::: Excerpted records

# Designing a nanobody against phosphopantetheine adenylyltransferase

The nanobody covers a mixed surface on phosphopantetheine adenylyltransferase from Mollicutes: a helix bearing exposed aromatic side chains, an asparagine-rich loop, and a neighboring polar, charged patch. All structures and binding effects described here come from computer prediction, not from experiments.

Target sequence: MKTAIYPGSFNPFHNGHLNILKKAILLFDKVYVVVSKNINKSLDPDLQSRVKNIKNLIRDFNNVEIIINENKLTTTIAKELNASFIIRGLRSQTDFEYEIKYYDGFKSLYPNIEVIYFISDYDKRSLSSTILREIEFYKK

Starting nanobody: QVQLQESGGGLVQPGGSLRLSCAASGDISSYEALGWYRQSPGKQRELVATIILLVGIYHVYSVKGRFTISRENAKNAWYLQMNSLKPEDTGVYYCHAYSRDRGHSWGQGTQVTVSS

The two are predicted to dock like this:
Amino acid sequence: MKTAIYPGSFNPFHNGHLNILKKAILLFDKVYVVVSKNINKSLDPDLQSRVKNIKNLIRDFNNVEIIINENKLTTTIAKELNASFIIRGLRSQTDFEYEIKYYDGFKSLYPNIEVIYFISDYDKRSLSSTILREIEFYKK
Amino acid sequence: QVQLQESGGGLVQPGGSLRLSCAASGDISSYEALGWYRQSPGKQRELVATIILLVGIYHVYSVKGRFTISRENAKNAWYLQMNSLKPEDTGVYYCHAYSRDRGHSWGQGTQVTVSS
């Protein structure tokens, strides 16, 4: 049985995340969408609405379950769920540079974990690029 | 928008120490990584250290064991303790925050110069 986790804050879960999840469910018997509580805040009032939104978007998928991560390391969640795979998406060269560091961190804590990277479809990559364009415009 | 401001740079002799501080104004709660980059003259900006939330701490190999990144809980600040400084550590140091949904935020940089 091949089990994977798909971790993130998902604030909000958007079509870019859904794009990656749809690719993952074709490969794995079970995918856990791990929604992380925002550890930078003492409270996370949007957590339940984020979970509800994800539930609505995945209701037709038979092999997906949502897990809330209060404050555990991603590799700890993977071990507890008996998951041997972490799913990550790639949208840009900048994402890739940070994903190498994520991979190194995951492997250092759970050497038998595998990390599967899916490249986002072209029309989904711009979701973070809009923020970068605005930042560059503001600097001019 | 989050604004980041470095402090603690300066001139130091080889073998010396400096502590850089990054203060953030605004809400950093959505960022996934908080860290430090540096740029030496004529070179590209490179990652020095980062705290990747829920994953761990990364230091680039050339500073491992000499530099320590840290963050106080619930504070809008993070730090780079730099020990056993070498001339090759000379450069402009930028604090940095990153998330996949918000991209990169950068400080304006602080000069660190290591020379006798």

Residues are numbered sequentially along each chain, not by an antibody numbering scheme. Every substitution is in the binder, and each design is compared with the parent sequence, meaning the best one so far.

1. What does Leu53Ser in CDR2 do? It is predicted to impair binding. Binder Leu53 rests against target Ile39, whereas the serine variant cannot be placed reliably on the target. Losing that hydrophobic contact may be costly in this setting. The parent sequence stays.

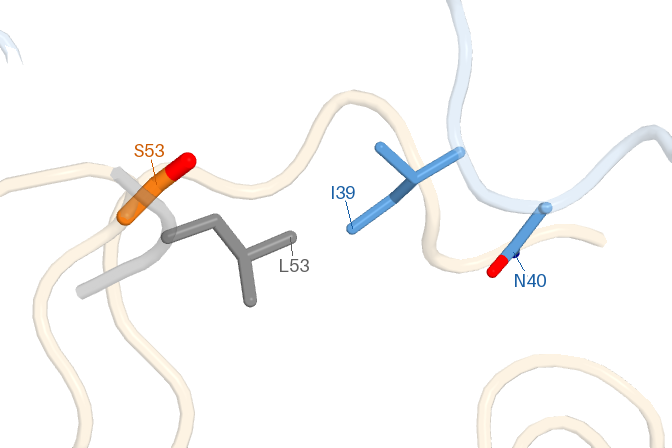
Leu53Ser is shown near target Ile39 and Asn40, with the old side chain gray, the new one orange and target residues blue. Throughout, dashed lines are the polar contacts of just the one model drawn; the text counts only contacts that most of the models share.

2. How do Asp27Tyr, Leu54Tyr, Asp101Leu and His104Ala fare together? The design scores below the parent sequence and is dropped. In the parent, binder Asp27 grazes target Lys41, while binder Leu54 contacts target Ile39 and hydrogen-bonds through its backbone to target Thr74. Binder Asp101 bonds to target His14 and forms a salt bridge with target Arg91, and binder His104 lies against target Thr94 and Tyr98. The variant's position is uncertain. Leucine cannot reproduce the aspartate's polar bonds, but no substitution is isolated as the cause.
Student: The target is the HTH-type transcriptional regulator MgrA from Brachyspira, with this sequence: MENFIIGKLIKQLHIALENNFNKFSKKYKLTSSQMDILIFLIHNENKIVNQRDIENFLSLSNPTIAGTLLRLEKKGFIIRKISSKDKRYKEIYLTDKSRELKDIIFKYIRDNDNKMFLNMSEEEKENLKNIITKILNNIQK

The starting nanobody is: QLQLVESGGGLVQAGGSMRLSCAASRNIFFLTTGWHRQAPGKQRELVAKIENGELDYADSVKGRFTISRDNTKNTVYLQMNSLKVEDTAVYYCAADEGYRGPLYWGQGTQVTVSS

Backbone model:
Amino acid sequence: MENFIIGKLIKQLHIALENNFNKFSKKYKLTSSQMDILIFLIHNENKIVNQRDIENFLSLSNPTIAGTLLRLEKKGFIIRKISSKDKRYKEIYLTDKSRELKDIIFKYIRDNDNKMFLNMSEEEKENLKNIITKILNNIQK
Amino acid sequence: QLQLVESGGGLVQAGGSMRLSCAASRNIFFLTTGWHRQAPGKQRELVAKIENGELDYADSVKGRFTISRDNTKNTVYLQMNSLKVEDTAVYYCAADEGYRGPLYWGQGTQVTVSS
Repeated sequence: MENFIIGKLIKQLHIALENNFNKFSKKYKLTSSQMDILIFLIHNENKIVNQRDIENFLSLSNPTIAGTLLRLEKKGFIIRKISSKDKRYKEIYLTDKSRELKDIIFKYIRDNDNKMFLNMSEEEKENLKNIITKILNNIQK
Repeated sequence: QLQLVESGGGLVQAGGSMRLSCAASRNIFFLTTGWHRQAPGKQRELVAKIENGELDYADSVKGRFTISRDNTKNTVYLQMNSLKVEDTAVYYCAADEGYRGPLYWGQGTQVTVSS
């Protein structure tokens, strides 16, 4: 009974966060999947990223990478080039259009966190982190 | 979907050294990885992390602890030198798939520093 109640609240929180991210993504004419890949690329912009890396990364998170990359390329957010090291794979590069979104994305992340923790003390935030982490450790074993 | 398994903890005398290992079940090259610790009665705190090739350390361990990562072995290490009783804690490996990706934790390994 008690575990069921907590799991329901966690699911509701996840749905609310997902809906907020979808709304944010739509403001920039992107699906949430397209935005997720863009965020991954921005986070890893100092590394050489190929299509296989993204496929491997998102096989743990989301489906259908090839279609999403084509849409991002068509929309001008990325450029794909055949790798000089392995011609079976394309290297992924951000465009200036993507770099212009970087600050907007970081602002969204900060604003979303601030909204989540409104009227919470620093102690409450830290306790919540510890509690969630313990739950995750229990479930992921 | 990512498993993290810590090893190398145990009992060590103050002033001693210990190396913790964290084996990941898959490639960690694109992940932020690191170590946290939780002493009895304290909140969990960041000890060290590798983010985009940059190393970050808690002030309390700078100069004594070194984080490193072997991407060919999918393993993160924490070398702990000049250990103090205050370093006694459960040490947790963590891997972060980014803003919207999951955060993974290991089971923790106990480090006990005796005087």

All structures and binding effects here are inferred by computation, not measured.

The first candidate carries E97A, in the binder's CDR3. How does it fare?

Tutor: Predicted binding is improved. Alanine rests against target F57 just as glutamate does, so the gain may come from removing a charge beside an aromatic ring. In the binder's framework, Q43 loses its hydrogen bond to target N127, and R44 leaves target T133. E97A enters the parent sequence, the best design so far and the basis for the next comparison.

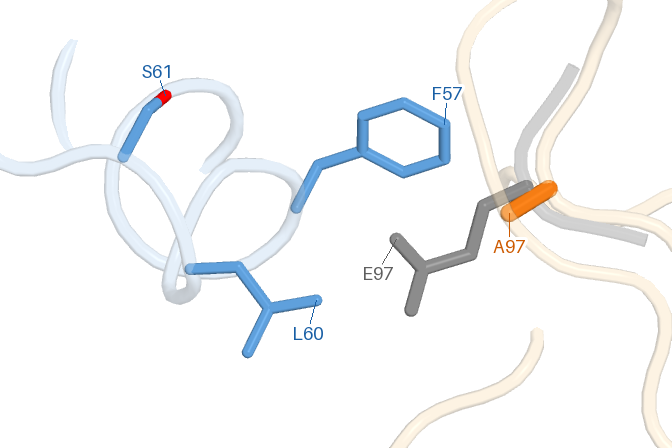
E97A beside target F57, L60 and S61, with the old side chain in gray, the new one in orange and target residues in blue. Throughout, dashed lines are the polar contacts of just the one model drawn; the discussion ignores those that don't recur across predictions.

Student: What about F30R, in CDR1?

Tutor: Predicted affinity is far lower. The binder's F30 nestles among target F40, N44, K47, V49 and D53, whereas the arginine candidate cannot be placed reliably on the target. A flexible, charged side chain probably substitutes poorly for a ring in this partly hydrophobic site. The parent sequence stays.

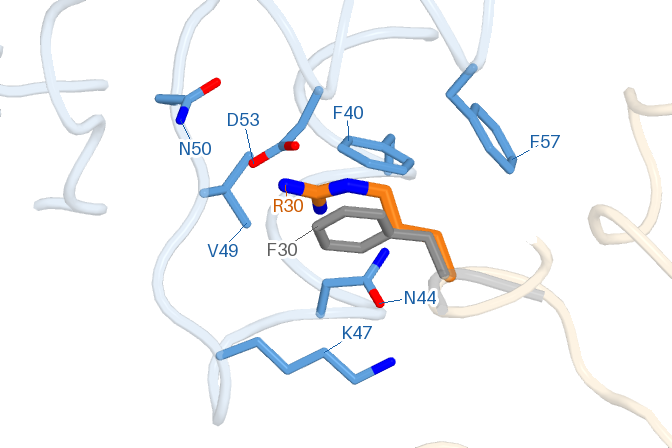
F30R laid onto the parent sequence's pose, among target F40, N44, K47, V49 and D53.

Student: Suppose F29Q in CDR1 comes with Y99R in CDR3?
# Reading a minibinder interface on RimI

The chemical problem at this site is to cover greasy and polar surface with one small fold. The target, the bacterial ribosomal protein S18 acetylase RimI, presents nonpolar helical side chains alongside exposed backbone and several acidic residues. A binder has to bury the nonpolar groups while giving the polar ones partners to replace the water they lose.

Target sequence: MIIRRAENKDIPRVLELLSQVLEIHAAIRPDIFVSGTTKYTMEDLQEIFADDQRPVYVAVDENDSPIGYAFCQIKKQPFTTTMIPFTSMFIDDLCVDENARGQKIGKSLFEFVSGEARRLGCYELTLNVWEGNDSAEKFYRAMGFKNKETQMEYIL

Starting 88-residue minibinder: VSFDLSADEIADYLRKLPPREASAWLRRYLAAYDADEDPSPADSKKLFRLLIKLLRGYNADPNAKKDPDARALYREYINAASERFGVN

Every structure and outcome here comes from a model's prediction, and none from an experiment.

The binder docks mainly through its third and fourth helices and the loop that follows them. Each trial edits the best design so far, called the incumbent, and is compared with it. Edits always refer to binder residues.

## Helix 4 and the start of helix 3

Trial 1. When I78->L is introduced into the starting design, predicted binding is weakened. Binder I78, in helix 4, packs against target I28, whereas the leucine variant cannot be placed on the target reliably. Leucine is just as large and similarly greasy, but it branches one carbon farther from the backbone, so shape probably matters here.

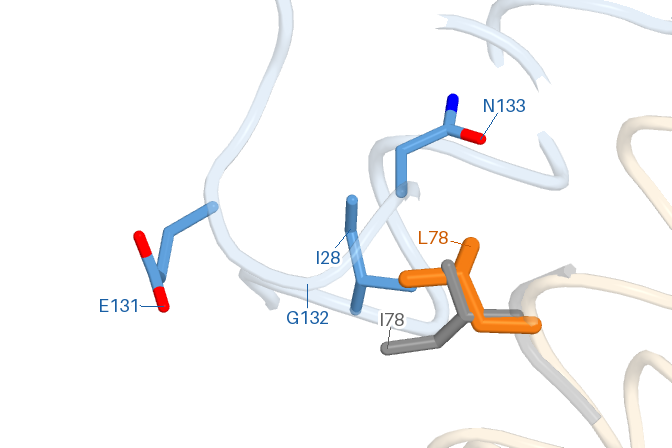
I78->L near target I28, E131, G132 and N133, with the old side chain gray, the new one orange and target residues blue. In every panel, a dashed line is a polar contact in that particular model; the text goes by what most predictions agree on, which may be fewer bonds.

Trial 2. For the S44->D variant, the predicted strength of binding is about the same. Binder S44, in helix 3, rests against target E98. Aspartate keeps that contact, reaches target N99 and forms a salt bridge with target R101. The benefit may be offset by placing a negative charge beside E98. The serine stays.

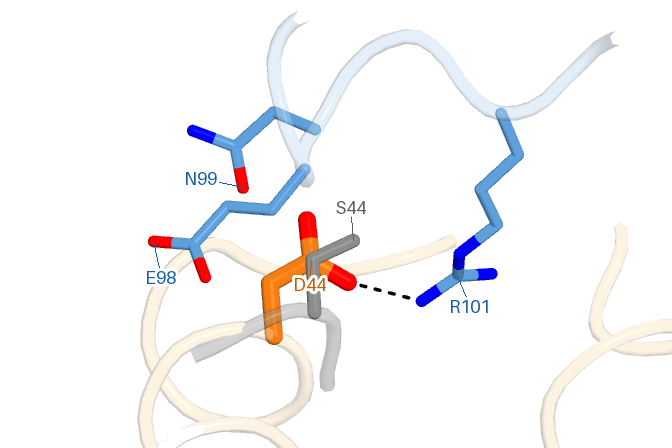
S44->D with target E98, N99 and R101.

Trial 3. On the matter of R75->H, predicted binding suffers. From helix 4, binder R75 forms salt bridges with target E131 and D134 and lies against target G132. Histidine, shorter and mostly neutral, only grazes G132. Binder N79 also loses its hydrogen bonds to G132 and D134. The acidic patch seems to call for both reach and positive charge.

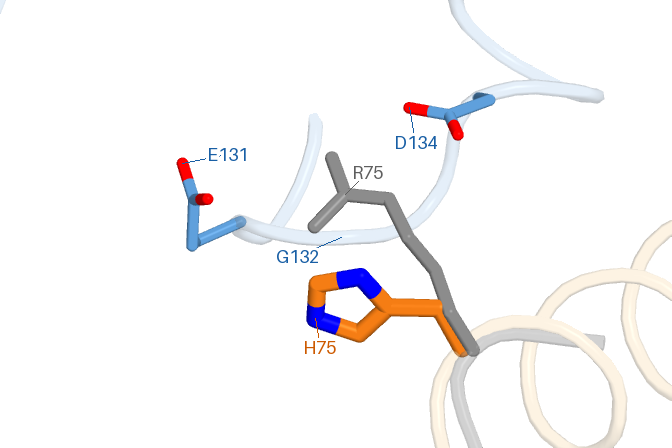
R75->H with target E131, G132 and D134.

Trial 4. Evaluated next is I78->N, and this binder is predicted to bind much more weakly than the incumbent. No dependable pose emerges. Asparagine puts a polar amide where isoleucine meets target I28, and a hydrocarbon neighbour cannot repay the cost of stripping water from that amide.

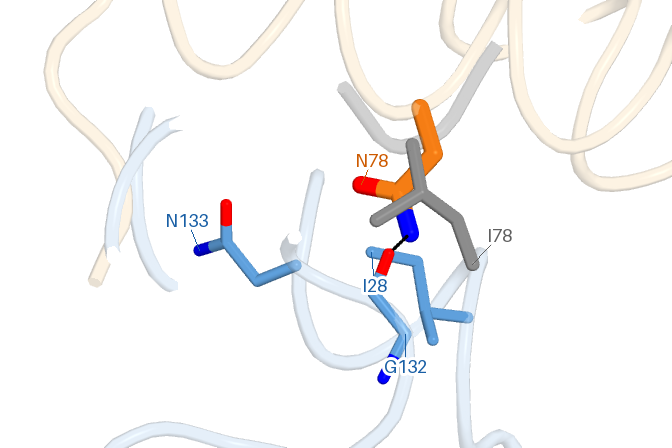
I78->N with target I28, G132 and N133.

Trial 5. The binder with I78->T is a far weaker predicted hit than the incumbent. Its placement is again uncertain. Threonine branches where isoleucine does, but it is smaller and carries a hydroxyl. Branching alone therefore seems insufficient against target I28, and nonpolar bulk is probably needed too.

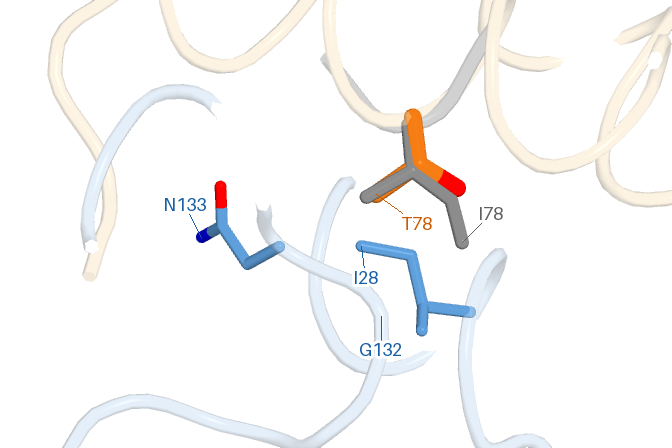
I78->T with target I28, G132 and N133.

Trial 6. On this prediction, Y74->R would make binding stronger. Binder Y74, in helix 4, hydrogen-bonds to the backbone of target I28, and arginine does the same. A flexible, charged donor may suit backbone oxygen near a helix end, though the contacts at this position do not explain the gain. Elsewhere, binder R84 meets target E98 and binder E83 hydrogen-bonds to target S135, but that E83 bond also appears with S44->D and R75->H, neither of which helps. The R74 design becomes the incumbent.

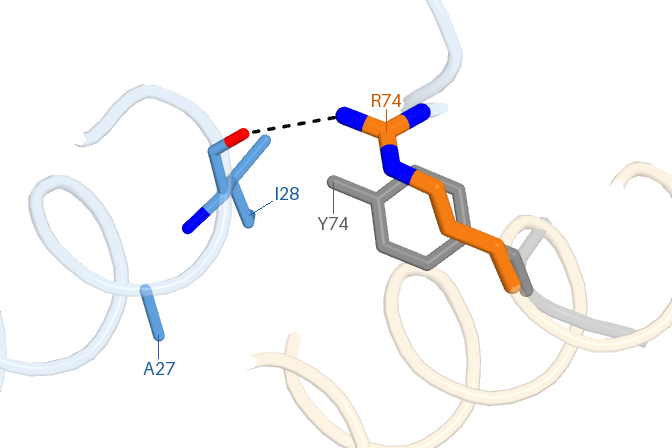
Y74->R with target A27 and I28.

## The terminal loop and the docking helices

::::::

→ Exercise prompt
Nothing but the lines from the line holding "Trial 6. On" through the last line of the entries above is to be reproduced, exactly and without pictures.

→ Task result
Trial 6. On this prediction, Y74->R would make binding stronger. Binder Y74, in helix 4, hydrogen-bonds to the backbone of target I28, and arginine does the same. A flexible, charged donor may suit backbone oxygen near a helix end, though the contacts at this position do not explain the gain. Elsewhere, binder R84 meets target E98 and binder E83 hydrogen-bonds to target S135, but that E83 bond also appears with S44->D and R75->H, neither of which helps. The R74 design becomes the incumbent.

Y74->R with target A27 and I28.

## The terminal loop and the docking helices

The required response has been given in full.